Question

1. Approximate the integral,
exp(x), from 0 to 1,
using the composite midpoint rule, composite trapezoid rule, and composite Simpson’s method. Each method
should involve exactly n =( 2^k) + 1 integrand evaluations, k = 1 : 20. On the same plot, graph the absolute error
as a function of n.

Answer 1

%Matlab code for finding integration using different method
clear all
close all

%%%%%%%%%%%%%%%%%%%%%%%%%%%%%%%%%%%%%%%%%%%%%%%%%%%%%%%%%%%%%%%%%%%%%%

%function for which integration have to do
f1=@(x) exp(x);
fprintf('\tfunction for which integration have to do\n')
disp(f1)

%upper and lower limit
a=0; b=1;
fprintf('\tupper and lower limit of integration a=%f, b=%f.\n',a,b)

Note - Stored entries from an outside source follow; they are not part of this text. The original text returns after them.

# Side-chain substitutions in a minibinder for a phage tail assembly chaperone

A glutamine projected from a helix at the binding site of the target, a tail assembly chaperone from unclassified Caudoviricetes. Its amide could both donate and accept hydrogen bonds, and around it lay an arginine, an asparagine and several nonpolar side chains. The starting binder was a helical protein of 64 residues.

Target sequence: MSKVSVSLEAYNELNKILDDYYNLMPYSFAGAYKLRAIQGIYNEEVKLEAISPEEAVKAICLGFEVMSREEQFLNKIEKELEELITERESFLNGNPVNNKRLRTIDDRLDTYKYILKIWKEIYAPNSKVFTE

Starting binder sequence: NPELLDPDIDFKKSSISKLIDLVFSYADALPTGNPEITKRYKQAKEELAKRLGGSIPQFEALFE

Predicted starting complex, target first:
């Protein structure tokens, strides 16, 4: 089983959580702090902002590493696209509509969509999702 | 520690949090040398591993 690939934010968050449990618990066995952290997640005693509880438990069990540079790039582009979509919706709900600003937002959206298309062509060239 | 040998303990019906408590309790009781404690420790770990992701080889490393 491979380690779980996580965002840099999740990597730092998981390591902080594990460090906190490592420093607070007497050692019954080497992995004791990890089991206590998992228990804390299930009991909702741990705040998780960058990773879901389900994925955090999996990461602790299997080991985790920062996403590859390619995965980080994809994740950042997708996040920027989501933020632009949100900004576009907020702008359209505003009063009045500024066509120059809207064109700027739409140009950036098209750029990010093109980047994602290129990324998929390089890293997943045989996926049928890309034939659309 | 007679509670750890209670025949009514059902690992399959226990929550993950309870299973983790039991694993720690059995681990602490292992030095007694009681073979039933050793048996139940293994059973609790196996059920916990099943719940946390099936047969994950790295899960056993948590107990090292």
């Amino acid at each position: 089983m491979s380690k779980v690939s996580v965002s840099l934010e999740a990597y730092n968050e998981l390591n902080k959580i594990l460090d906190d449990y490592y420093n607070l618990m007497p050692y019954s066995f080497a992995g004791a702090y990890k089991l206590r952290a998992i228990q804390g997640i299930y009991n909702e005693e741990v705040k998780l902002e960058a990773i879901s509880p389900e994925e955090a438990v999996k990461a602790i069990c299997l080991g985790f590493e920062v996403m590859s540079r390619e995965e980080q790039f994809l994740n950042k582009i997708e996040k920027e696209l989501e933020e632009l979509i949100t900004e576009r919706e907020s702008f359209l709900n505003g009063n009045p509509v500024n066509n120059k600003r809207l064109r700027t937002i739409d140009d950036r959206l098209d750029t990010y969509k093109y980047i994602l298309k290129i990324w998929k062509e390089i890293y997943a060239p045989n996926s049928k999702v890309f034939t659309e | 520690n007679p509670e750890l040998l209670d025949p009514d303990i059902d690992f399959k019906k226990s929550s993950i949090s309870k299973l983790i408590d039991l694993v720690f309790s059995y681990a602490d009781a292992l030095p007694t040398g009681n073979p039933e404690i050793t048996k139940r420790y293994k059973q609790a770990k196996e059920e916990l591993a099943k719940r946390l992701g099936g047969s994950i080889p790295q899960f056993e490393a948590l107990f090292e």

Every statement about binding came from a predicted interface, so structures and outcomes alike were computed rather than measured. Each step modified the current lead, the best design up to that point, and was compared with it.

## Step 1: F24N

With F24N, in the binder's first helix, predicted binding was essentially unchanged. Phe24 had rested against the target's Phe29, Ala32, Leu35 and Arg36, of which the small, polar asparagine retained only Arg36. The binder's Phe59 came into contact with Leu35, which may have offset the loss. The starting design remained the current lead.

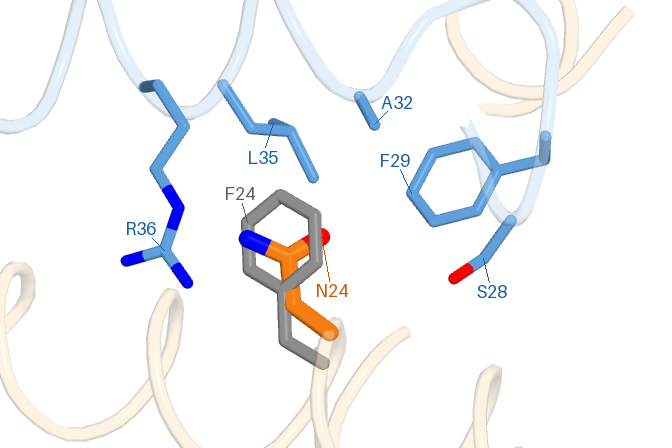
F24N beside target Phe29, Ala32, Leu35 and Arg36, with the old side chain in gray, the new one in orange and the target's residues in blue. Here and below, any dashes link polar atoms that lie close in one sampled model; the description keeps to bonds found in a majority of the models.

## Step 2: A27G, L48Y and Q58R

%exact integration value for this limit
ext_int=f1(1)-f1(0);
fprintf('\texact integration value for this limit is %f.\n',ext_int)

%all intervals
k=1:20;

%loop fpr all k
for i=1:length(k)
    n(i)=2^i;
    %finding integration using different method
    val_simp=Simpson_int(f1,a,b,n(i));
    val_trap=Trapizoidal_int(f1,a,b,n(i));
    val_mid=Midpoint_int(f1,a,b,n(i));
  
    %error in all method
    err_sim(i)=abs(ext_int-val_simp);
    err_tra(i)=abs(ext_int-val_trap);
    err_mid(i)=abs(ext_int-val_mid);

end

%loglog plot of error vs n
figure(1)
loglog(n,err_sim)
hold on
loglog(n,err_tra)
loglog(n,err_mid)
title('Loglog plot of n vs. error for y=exp(x)')
xlabel('Interval n')
ylabel('Error')
legend('Simpson','Trapizoidal','Mid point')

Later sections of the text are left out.